A practically incalculable loss

Moreover, any authentic policy of restitution is inseparable from a capacity for truth; to honour the truth and thereby create the indispensible foundation of a new bond and a new relationship. The truth is, that for a relatively long time we have been the warehouse of the world, at once its vital source of provisions and its despised subject of extraction.

Thus, of all the human beings on earth, we are the only ones to have been, at a particular point in modern history, reduced to the status of commodities. Who could honestly deny that what was taken was not merely objects but with them enormous symbolic deposits, enormous reserves of potential?

Who does not understand that in paying such heavy tribute to the world, something colossal, almost priceless, has been lost forever? Something which the lives of all our objects in captivity have witnessed, just as it has been witnessed by all those of us incarcerated in the prison landscapes of yesterday and today?

Who does not understand that the appropriation of African treasure on such a massive scale constitutes an immense, almost incalculable loss?
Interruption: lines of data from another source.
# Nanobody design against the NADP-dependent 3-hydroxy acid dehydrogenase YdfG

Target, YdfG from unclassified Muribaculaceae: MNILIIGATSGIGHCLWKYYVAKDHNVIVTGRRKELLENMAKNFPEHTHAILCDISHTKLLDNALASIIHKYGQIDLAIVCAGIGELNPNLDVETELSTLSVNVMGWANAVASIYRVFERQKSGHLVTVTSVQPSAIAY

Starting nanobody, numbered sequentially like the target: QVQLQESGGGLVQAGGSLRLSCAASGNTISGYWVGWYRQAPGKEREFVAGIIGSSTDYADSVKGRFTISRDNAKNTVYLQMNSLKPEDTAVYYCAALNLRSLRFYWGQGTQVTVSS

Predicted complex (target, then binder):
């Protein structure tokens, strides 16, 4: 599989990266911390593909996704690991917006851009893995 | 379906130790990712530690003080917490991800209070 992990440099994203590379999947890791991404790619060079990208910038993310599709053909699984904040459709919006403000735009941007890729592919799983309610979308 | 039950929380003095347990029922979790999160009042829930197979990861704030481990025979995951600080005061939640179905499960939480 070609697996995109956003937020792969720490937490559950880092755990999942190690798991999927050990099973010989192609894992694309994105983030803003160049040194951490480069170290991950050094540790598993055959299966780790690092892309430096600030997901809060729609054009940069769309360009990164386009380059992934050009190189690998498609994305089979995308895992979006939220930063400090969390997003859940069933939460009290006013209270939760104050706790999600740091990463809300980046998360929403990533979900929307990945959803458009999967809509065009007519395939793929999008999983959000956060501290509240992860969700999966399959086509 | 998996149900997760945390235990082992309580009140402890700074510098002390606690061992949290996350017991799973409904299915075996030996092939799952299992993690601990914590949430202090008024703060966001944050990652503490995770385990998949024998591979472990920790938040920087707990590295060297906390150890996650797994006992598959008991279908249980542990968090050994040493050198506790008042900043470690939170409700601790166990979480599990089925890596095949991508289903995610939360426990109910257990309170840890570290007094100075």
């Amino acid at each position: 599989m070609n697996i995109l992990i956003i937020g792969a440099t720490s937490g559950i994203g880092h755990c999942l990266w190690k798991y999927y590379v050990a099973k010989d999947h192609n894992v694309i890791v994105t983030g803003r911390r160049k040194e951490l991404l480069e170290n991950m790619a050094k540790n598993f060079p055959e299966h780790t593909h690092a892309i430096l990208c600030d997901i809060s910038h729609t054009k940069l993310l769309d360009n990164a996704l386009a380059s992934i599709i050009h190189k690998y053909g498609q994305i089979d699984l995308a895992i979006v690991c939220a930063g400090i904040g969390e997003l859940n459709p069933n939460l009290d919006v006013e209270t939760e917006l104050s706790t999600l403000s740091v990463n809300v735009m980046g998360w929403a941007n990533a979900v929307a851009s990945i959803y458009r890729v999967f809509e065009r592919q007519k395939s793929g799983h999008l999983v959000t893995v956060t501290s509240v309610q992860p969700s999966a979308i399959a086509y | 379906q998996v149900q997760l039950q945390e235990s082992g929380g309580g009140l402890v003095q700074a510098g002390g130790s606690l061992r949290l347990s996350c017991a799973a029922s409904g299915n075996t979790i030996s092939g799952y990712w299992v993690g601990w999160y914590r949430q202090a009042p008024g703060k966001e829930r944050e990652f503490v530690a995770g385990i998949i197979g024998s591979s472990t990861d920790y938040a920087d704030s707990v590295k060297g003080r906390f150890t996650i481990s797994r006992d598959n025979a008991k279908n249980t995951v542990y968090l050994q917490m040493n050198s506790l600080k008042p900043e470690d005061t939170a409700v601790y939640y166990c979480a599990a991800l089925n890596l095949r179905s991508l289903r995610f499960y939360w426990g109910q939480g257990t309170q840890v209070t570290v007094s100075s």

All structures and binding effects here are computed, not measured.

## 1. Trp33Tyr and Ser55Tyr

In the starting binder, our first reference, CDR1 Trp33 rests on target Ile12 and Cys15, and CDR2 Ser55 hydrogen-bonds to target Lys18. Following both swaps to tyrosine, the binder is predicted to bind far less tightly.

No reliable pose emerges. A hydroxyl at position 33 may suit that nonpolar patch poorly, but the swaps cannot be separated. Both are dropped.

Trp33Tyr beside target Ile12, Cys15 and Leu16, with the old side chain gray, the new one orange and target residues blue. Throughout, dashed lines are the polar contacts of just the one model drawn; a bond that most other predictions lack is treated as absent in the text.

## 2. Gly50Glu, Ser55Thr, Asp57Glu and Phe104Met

Who does not understand that such a loss could not be compensated with mere financial indemnification, given that this loss is the draining of our ability to create worlds, to create other figures of common humanity?



An intractable racist superiority complex

In spite of appearances, history has never been a simple question of power and force. Thus, there is no more powerful nor enduring force than the truth. The truth is that Europe has taken something from us, which it will never be able to return. We will learn to live with this loss. Europe, for its part, must learn to accept its deeds, this shady part of out common history, which it seeks to relieve itself. But if new links are to be forged, it must honour the truth for the truth is the midwife of responsibility. This debt of truth cannot be erased.
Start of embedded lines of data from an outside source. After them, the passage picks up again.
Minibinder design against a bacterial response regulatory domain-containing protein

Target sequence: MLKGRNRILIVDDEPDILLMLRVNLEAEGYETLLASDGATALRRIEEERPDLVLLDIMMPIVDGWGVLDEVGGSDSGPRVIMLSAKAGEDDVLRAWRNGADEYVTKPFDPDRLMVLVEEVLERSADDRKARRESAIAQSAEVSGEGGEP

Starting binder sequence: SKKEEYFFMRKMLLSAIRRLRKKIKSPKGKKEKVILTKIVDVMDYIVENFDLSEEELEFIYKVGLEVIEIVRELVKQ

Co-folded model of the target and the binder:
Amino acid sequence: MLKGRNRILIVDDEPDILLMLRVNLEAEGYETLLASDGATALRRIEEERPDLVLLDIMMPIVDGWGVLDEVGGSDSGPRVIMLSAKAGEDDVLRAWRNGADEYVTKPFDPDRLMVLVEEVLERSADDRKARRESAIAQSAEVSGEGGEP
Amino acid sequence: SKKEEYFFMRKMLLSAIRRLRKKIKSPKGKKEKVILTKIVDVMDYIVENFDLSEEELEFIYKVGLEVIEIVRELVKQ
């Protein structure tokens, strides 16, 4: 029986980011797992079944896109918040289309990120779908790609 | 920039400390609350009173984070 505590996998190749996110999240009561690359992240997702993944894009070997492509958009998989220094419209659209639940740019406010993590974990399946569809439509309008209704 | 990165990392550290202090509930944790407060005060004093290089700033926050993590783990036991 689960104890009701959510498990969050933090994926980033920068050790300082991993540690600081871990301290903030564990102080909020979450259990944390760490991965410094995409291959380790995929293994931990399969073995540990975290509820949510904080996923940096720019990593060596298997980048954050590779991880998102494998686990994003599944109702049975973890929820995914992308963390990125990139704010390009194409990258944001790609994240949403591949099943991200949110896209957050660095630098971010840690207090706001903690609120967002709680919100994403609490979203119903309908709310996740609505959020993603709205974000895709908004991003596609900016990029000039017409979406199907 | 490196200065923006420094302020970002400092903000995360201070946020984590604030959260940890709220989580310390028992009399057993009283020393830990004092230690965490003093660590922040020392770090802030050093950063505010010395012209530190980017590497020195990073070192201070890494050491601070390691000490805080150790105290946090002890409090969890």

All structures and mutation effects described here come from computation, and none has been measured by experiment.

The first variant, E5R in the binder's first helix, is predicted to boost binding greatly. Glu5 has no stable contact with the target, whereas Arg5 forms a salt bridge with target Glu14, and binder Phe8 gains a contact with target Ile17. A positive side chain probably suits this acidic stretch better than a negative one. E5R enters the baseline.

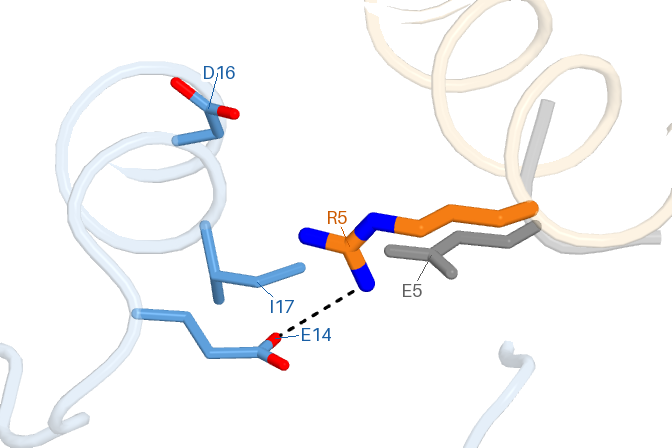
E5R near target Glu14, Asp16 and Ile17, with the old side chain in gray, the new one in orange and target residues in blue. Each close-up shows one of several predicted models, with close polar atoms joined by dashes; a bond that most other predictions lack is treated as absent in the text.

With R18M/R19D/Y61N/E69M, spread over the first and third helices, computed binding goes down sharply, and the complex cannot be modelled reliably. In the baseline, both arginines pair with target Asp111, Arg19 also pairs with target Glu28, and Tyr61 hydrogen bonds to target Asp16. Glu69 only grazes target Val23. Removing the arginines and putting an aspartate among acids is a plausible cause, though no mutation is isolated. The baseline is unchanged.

The time for sidestepping, procrastination and political schizophrenia has passed. For one cannot, on the one hand, turn the page, close a dubious chapter and move on in the relation with Africa while, on the other hand, confiscating its objects and thereby sustaining an intractable racist superiority complex, which appears to be undergoing a thorough revival all over the globe.
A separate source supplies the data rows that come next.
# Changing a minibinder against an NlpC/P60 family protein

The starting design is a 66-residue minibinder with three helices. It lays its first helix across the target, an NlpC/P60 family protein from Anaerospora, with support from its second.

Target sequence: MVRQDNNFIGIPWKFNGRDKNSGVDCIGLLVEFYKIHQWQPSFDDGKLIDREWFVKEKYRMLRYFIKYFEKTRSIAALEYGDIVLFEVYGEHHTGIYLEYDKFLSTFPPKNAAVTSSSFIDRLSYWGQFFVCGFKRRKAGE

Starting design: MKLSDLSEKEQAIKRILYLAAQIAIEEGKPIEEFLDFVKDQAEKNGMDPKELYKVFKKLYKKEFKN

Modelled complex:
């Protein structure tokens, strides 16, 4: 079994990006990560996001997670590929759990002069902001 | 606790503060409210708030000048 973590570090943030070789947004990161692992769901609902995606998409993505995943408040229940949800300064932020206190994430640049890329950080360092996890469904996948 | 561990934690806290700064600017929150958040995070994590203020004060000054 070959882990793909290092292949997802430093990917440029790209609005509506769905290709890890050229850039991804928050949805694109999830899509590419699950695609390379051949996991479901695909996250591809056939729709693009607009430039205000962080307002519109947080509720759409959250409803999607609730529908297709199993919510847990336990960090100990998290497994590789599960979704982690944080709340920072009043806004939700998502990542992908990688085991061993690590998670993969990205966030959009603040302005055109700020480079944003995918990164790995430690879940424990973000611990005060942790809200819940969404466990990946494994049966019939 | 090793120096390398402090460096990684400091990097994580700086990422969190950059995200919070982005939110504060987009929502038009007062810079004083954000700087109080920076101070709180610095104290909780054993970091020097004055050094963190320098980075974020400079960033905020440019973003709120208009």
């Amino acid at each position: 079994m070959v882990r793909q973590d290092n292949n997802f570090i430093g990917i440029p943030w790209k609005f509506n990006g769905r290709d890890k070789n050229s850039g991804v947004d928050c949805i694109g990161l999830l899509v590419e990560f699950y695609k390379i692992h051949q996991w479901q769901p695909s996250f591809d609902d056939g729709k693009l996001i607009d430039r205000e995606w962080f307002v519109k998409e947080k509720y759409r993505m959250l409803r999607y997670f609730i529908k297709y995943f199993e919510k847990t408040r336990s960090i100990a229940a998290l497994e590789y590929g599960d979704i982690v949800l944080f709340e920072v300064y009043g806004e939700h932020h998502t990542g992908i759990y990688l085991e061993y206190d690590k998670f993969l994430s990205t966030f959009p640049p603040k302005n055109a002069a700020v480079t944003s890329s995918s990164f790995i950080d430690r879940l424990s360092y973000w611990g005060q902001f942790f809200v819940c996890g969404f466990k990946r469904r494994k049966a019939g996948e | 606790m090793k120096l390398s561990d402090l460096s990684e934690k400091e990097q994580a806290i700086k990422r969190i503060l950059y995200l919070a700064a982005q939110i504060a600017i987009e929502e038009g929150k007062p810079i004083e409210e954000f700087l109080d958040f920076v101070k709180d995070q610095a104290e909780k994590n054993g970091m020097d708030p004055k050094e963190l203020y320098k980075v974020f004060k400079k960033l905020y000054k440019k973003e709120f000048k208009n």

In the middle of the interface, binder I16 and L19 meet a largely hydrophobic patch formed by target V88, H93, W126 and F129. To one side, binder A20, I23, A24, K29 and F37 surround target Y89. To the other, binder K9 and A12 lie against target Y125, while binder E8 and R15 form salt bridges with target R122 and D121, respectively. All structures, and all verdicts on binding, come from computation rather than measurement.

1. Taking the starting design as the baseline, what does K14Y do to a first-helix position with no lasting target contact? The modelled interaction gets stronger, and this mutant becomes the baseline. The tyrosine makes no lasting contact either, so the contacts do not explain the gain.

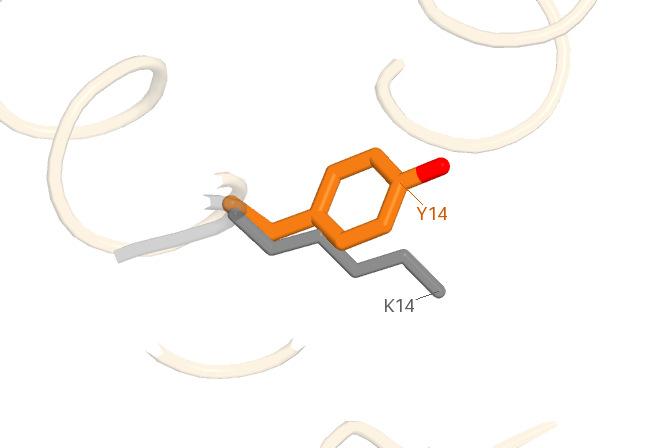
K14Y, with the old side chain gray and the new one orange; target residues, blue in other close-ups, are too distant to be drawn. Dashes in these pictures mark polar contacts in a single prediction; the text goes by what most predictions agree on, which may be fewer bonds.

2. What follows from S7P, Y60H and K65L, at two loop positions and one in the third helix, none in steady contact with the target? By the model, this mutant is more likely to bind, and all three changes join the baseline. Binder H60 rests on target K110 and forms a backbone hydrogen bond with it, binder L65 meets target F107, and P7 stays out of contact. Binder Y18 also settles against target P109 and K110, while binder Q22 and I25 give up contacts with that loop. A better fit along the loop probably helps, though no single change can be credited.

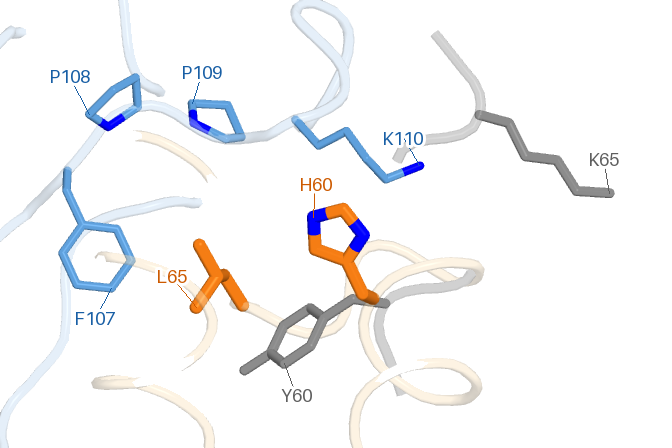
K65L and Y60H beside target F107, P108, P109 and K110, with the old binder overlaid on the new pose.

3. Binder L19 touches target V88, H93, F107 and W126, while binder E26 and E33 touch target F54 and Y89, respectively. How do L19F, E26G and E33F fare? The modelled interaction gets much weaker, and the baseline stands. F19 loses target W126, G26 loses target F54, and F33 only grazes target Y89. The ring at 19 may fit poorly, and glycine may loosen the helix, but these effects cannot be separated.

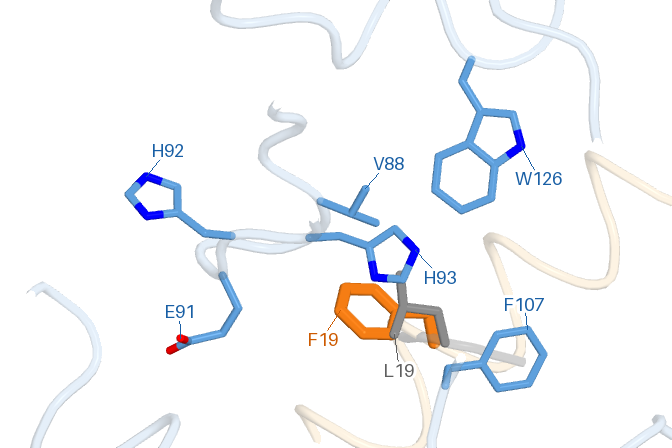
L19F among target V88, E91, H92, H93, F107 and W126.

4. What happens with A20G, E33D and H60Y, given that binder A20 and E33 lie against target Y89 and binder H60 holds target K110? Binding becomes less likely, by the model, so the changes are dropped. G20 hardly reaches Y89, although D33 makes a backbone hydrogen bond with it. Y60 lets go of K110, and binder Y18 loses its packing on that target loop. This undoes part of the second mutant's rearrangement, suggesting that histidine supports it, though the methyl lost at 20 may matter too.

Moreover, one cannot, on the one hand, confiscate these works while on the other hand claiming that they are a burden for museums, that their preservation is expensive and that they are of no interest to anyone anyway.

One must make up ones mind.

Restitution can be neither a merely charitable nor benevolent gesture. The restitution of African objects to Africans is an obligation, the beginning of a new system of circulation, without conditions and on the whole planet, of the general heritage of humanity.



Achille Mbembe is a Cameroonian philosopher, political theorist and public intellectual. Since 2001 he is a Research Professor of History and Politics at the Wits Institute for Social and Economic Research in Johannesburg, South Africa and a Visiting Professor in the Department of Romance Studies at the Franklin Humanities Institute, Duke University. He has also held appointments and fellowships at Columbia University, Berkeley, Yale University, the University of California and Harvard University.

Achille Mbembe’s research interests lie in the social sciences and African history and politics. More precisely, Mbembe investigates the “postcolony” that comes after decolonization. He is especially interested in the emergence of “Afro-cosmopolitan culture”. Among Mbembe’s most important works are: Les jeunes et l’ordre politique en Afrique noire (1985); La naissance du maquis dans le Sud-Cameroun (1920-1960); Histoire des usages de la raison en colonie (1996); De la postcolonie. Essai sur l’imagination politique dans l’Afrique contemporaine (2000); Sortir de la grande nuit : Essai sur l’Afrique décolonisée (2003); Critique de la raison nègre (2013). His seminal work De la postcolonie. Essai sur l’imagination politique dans l’Afrique contemporaine (On the Postcolony) was translated into English in 2001 and published by the University of California Press.